Supplied data: Begin

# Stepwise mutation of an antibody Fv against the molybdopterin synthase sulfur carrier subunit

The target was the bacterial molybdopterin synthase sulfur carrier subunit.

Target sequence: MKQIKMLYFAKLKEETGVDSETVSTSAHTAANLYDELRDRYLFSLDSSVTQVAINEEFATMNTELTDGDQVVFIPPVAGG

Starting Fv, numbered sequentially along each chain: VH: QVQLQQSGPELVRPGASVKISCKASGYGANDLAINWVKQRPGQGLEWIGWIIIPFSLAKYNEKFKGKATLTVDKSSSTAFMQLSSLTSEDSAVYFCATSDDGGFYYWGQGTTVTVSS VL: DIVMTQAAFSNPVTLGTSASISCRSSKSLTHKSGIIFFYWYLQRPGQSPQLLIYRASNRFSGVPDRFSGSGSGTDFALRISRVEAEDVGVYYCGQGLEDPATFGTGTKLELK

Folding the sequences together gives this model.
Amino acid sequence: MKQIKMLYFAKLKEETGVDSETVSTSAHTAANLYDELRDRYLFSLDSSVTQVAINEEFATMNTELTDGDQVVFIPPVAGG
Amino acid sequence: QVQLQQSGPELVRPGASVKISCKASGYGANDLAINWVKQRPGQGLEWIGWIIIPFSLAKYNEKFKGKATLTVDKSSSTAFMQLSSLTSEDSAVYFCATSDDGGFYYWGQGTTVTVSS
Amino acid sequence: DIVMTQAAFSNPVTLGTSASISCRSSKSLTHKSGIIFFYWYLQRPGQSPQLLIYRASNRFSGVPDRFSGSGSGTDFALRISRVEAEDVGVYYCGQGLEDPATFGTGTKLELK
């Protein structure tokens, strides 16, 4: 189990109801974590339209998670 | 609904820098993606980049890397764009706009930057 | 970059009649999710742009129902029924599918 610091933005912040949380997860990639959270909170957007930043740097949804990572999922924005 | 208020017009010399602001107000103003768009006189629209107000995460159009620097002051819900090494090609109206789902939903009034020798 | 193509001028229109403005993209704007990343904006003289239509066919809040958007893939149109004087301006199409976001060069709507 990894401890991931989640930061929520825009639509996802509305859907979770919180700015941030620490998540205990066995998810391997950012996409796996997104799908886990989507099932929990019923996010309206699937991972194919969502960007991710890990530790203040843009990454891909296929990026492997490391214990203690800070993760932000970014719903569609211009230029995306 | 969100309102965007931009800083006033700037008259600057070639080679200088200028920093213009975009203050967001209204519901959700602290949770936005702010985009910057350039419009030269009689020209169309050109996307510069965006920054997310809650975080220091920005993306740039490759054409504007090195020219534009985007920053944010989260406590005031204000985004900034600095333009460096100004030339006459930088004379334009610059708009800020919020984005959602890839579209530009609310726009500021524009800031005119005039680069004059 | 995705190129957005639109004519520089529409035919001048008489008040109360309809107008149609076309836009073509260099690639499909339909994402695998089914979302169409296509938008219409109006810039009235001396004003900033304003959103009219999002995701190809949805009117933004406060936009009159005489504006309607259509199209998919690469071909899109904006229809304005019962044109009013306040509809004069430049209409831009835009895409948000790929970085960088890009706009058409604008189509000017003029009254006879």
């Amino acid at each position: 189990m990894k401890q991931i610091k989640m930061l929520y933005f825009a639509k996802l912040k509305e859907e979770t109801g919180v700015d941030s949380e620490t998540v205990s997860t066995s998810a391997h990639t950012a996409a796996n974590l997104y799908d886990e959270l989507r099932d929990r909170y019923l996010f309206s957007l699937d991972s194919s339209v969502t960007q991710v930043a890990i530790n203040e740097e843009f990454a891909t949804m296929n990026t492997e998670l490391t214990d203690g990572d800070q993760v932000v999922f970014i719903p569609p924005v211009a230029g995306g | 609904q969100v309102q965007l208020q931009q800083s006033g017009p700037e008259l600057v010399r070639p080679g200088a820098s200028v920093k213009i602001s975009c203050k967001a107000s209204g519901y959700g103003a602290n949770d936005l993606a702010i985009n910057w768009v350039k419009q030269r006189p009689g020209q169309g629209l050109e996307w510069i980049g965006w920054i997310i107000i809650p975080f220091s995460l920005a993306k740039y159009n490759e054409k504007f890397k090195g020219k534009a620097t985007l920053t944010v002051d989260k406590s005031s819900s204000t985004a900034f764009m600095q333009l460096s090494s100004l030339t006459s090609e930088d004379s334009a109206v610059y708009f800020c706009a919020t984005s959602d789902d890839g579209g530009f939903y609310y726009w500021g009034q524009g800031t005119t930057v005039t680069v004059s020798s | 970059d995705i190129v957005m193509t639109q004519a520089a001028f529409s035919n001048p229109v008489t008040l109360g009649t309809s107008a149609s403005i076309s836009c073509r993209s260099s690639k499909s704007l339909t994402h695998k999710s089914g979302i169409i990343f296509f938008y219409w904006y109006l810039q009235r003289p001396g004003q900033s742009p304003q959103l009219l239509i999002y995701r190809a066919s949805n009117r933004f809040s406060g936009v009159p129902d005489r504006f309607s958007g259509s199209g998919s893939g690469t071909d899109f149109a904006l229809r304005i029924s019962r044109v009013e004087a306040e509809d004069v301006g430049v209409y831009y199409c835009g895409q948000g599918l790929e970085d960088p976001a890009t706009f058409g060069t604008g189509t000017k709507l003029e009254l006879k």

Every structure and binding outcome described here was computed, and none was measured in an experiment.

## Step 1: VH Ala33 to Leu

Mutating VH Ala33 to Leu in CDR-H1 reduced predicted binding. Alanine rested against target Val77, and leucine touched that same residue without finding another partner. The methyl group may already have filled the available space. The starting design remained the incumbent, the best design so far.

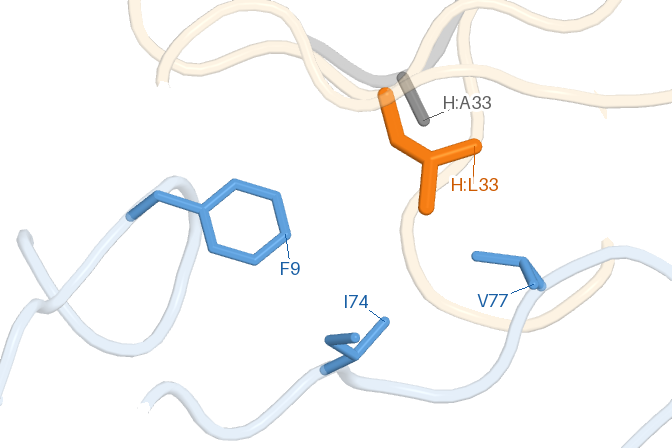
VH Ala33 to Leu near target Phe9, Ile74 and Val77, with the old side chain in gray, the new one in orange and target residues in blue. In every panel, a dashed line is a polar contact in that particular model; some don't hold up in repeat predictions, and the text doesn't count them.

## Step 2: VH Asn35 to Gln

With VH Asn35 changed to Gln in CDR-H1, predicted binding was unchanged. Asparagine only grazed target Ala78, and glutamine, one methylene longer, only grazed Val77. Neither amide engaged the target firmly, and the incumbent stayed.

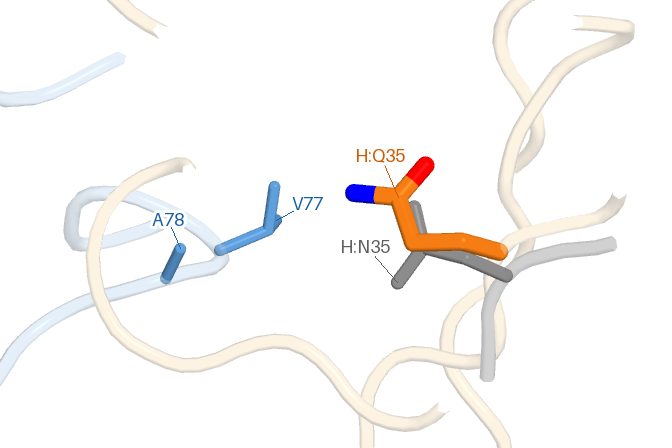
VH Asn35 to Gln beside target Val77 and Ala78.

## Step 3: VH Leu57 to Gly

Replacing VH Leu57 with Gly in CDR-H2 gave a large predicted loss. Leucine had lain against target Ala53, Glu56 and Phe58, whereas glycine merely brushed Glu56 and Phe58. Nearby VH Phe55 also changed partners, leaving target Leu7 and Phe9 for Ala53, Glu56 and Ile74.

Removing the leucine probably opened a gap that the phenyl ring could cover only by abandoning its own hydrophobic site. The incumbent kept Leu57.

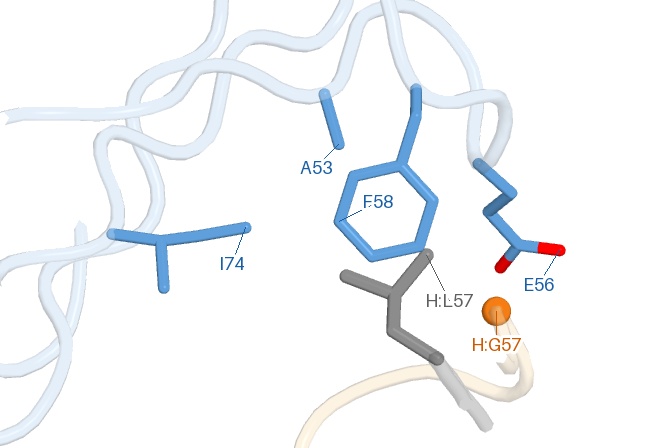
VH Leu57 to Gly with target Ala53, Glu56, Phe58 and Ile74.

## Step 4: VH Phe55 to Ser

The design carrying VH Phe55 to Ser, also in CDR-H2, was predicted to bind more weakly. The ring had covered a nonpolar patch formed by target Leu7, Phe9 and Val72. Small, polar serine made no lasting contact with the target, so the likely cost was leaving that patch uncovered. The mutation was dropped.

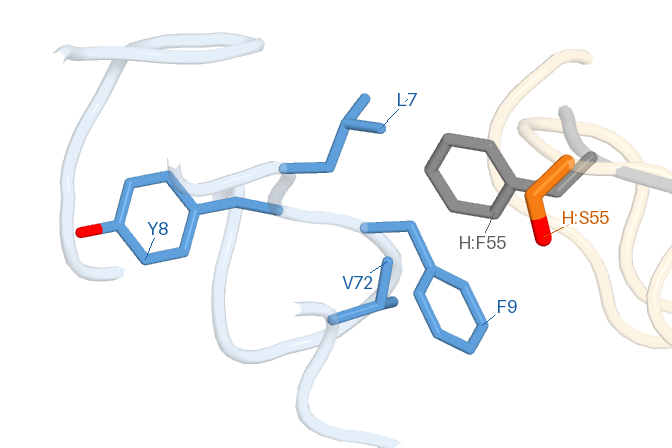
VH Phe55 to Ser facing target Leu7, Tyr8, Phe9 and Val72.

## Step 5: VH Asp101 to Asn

Supplied data: End

Your goal: In the entries above, find the line that contains "VH Ala33 to Leu near" and the line that contains "## Step 3: VH Leu57 to Gly". Reproduce exactly those two lines and every line between them, but not the pictures.

Your response:
VH Ala33 to Leu near target Phe9, Ile74 and Val77, with the old side chain in gray, the new one in orange and target residues in blue. In every panel, a dashed line is a polar contact in that particular model; some don't hold up in repeat predictions, and the text doesn't count them.

## Step 2: VH Asn35 to Gln

With VH Asn35 changed to Gln in CDR-H1, predicted binding was unchanged. Asparagine only grazed target Ala78, and glutamine, one methylene longer, only grazed Val77. Neither amide engaged the target firmly, and the incumbent stayed.

VH Asn35 to Gln beside target Val77 and Ala78.

## Step 3: VH Leu57 to Gly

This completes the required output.